**HOW TO COMPLETE THIS TASK:**
Exactly the lines below from the one with "That tyrosine, Y26, initially" up to and including the one with "Round 1 tried" make up the answer, with nothing else added.

**DATA FOR THIS EXERCISE:**

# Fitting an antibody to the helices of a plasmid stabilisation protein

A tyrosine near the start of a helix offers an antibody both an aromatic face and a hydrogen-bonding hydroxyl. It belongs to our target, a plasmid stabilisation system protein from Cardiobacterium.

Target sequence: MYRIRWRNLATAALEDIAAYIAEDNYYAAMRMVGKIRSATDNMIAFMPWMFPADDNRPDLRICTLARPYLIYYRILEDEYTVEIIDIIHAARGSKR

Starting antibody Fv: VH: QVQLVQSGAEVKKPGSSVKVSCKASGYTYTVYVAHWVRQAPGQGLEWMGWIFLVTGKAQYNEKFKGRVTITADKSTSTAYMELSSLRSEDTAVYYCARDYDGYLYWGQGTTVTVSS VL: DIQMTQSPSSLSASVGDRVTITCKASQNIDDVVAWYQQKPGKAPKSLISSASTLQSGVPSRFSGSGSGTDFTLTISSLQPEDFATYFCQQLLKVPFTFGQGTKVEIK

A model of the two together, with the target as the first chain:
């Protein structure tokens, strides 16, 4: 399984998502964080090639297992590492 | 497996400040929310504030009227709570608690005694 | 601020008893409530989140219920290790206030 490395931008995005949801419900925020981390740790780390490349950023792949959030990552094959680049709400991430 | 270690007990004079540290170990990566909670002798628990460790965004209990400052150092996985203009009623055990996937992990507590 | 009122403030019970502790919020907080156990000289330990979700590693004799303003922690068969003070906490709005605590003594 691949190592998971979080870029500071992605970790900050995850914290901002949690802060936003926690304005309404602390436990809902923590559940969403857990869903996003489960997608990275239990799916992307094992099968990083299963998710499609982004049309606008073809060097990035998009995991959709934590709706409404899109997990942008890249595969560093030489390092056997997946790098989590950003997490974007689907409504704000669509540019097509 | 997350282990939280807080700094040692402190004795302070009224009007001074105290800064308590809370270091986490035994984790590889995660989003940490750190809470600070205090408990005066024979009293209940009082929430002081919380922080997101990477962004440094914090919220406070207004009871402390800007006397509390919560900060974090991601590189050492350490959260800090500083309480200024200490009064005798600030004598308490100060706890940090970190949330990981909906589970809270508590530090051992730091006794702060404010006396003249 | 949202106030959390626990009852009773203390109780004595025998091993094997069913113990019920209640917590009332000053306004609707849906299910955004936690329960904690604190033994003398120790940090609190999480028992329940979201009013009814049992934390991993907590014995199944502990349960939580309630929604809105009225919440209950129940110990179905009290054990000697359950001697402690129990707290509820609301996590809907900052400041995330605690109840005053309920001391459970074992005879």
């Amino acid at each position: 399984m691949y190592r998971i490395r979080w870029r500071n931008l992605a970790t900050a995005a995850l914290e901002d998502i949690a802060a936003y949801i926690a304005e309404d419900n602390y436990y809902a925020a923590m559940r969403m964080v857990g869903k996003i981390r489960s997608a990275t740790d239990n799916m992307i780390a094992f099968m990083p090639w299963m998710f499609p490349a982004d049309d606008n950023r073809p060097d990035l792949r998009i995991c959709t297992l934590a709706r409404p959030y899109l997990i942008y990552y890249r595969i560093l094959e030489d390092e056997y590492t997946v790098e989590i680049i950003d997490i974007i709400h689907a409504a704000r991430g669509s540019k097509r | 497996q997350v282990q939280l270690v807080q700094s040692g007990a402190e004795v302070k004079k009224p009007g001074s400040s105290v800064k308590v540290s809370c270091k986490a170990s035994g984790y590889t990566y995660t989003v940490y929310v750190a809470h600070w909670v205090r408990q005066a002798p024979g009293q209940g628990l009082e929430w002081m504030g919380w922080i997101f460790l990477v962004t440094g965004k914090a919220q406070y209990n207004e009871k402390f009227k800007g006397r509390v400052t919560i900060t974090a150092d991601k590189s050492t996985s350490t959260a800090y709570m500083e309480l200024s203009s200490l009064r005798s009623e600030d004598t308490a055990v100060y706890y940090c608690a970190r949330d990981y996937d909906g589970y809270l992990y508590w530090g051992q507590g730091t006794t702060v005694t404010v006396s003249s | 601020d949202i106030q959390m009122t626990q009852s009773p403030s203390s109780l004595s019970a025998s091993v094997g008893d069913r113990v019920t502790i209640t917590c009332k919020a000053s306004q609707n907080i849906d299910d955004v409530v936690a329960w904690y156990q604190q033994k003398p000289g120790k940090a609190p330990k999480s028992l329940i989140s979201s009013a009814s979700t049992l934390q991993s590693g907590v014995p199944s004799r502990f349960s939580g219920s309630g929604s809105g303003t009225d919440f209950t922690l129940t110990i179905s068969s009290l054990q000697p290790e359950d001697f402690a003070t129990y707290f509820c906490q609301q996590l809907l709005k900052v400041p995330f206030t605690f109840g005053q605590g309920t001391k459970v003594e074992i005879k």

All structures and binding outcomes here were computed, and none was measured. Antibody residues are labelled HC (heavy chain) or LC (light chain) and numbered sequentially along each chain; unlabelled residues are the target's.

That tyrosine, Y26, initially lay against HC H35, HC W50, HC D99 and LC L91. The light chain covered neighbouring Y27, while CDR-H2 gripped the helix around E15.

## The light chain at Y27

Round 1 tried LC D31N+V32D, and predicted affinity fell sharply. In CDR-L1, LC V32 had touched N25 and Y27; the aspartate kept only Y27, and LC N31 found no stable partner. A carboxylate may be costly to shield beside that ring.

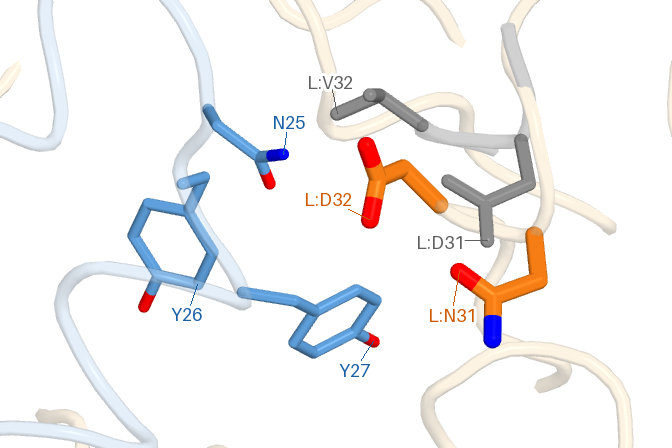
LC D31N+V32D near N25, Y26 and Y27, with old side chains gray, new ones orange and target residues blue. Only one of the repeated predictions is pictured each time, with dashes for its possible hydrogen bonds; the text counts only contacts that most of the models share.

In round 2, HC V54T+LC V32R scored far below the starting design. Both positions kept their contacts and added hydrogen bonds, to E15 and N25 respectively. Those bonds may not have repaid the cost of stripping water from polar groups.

==

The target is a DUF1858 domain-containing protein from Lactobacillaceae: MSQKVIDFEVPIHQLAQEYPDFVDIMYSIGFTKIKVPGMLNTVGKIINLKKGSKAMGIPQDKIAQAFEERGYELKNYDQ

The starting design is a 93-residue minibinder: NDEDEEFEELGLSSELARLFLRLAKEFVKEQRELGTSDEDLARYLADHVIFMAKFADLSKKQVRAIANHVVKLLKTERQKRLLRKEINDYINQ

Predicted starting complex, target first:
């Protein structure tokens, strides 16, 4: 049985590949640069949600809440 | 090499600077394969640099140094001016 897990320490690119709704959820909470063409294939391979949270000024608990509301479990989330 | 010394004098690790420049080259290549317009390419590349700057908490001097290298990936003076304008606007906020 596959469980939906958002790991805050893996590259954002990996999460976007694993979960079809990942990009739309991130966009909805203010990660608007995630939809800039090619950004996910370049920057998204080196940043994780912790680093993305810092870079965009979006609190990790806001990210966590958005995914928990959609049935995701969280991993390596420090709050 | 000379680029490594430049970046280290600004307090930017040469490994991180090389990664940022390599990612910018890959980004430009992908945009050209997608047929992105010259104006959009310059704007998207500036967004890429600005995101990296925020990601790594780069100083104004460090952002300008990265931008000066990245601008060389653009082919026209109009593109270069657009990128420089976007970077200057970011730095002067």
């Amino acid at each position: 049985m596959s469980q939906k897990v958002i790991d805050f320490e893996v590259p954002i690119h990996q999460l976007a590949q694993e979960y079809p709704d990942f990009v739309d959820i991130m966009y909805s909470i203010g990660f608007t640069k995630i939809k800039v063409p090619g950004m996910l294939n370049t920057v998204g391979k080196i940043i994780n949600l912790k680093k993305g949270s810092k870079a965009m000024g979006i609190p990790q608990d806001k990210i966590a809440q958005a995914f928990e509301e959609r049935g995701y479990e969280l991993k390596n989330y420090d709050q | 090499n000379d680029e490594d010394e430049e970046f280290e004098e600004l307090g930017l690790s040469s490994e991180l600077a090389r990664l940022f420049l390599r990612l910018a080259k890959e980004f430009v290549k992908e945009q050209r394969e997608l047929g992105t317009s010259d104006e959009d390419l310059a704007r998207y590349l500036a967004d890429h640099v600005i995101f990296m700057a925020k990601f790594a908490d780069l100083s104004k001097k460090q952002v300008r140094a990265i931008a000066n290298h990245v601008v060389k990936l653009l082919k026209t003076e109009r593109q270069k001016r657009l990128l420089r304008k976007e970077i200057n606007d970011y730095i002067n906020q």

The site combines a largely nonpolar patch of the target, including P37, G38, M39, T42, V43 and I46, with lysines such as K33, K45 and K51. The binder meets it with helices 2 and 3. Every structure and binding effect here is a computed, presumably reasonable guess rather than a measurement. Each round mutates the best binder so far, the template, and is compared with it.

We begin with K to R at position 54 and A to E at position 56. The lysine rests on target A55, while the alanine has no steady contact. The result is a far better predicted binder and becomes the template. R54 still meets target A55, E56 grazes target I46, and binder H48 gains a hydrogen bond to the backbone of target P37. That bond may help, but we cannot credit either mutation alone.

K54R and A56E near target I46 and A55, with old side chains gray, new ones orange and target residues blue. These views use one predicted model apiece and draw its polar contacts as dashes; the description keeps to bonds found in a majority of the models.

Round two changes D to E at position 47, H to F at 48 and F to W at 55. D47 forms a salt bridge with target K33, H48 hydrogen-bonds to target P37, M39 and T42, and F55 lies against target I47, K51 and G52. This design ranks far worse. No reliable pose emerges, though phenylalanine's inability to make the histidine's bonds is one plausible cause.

**COMPLETED TASK:**
That tyrosine, Y26, initially lay against HC H35, HC W50, HC D99 and LC L91. The light chain covered neighbouring Y27, while CDR-H2 gripped the helix around E15.

## The light chain at Y27

Round 1 tried LC D31N+V32D, and predicted affinity fell sharply. In CDR-L1, LC V32 had touched N25 and Y27; the aspartate kept only Y27, and LC N31 found no stable partner. A carboxylate may be costly to shield beside that ring.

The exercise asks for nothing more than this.